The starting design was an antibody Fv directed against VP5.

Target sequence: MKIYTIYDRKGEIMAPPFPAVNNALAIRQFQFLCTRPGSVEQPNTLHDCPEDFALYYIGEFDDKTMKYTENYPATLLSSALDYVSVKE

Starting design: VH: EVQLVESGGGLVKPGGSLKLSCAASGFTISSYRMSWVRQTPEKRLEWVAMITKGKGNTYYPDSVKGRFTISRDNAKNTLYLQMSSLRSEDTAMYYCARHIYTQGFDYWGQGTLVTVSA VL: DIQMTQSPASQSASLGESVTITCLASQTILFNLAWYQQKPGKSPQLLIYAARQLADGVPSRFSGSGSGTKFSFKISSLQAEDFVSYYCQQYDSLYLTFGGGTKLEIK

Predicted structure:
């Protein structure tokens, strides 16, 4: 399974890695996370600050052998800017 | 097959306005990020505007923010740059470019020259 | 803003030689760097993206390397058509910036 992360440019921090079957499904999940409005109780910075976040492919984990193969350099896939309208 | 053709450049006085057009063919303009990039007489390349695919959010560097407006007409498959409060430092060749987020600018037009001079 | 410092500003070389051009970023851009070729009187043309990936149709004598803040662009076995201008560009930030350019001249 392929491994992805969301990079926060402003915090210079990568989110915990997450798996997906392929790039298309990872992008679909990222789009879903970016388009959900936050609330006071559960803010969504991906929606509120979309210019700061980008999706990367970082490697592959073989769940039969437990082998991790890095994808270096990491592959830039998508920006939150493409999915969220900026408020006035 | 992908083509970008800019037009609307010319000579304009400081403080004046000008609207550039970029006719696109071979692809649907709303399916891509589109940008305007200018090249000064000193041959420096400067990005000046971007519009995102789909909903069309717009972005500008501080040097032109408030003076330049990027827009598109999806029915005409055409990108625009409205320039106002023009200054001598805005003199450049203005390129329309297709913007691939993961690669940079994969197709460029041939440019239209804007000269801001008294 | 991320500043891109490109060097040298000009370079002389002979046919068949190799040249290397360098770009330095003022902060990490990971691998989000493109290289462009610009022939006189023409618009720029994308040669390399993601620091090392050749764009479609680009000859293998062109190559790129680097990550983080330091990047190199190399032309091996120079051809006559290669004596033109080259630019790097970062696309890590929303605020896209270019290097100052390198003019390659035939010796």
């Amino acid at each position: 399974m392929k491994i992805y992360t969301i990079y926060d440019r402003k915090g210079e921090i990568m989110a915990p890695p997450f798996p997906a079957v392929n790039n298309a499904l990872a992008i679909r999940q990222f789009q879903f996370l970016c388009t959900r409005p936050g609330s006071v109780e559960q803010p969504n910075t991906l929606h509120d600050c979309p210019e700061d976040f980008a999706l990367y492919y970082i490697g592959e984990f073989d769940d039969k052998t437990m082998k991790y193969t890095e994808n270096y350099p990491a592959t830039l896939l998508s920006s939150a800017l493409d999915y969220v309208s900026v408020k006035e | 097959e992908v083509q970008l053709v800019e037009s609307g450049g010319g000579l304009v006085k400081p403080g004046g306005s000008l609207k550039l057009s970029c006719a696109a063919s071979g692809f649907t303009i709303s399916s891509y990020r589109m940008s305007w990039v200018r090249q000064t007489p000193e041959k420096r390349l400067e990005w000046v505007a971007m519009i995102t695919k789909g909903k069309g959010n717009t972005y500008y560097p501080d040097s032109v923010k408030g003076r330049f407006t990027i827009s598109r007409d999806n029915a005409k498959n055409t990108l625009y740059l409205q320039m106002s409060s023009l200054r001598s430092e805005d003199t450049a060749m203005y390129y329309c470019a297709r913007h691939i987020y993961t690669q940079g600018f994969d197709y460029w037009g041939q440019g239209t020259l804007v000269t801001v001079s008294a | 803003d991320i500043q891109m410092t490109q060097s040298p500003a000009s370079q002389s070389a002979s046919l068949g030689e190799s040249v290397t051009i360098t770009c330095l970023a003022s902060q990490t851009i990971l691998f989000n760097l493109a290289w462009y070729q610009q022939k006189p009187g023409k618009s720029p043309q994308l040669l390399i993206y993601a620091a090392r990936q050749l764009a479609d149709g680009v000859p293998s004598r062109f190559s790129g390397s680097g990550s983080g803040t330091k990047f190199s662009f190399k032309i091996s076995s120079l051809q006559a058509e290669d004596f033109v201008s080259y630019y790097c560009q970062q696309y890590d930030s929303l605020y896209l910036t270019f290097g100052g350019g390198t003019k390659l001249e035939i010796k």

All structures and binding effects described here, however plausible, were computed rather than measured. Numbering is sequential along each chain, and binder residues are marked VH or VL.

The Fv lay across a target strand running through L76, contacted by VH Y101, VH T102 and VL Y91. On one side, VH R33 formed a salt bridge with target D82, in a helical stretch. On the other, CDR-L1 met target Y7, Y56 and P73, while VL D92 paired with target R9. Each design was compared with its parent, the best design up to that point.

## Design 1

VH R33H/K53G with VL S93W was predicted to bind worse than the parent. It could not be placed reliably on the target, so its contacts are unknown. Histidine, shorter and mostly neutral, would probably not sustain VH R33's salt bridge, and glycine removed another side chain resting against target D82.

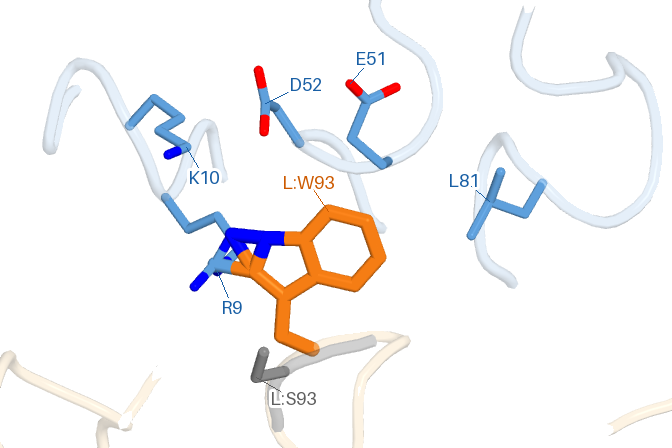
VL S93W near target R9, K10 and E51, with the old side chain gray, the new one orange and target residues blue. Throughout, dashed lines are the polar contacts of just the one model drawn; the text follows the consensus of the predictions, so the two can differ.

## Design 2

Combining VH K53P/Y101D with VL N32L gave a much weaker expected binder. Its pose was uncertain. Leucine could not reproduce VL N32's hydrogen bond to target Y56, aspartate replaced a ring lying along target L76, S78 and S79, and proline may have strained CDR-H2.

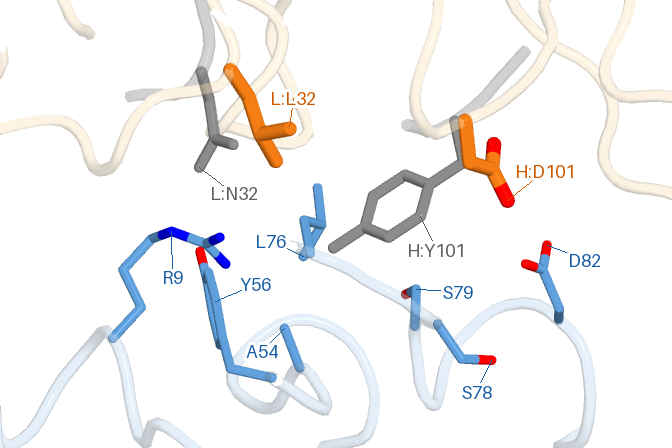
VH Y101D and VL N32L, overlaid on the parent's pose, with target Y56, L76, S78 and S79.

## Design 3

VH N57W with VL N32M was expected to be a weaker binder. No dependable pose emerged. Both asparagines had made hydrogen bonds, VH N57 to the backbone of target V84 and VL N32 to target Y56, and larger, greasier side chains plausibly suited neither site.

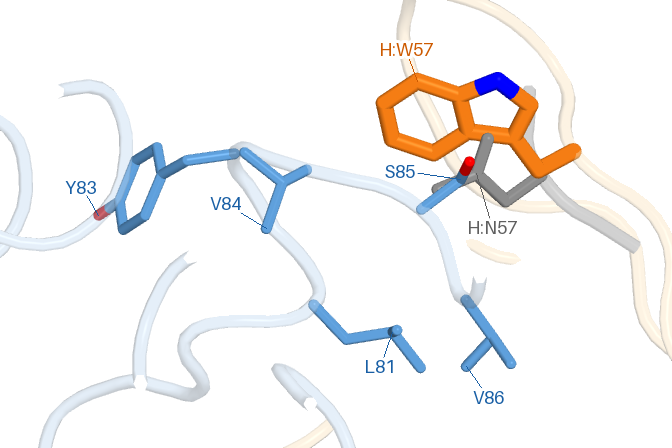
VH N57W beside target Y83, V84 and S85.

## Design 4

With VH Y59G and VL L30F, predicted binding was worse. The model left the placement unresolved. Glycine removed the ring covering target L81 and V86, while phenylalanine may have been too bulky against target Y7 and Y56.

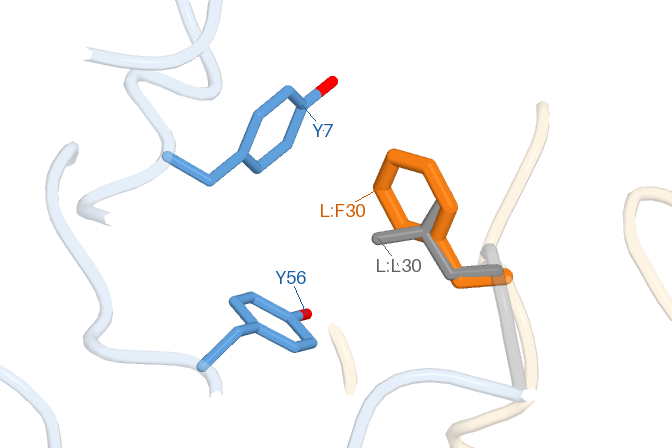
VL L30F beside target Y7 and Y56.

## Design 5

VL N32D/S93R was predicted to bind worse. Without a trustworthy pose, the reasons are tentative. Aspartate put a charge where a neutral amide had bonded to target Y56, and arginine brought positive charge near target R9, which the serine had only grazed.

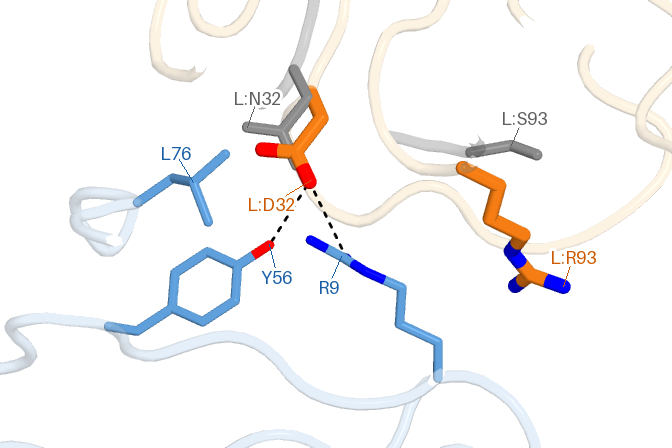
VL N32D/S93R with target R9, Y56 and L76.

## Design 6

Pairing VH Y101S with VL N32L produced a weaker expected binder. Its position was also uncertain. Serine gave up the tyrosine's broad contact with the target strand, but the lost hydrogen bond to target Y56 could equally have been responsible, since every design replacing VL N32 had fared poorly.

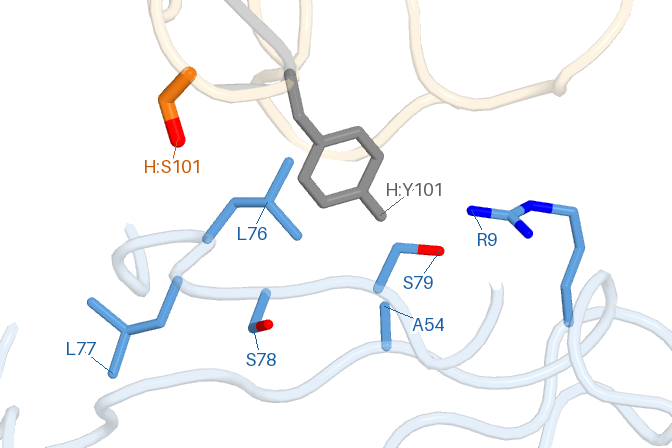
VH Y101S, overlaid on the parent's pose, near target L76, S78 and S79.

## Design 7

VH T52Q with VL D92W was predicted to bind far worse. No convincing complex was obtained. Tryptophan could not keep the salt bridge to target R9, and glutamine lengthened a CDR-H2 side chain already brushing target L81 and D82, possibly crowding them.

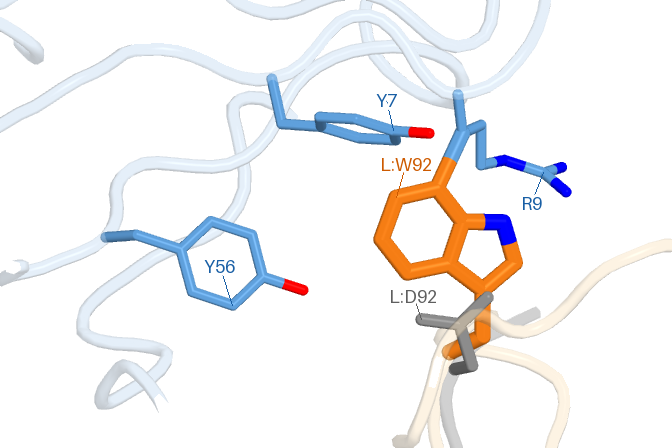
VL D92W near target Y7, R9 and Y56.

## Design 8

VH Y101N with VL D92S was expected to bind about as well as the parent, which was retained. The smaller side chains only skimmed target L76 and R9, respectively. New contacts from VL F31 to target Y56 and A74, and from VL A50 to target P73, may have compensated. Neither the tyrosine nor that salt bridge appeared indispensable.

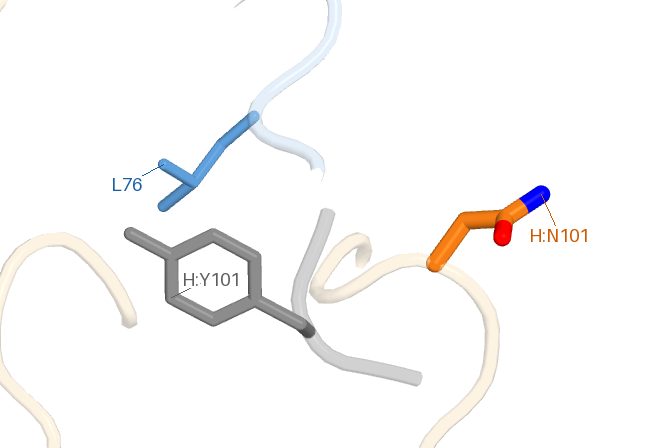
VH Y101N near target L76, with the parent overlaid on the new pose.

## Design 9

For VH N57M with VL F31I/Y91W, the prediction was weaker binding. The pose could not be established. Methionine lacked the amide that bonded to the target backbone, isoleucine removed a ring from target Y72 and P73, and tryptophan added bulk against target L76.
______________________________
In the listing above, find each line with the word "overlaid" and copy it.

VH Y101D and VL N32L, overlaid on the parent's pose, with target Y56, L76, S78 and S79.
VH Y101S, overlaid on the parent's pose, near target L76, S78 and S79.
VH Y101N near target L76, with the parent overlaid on the new pose.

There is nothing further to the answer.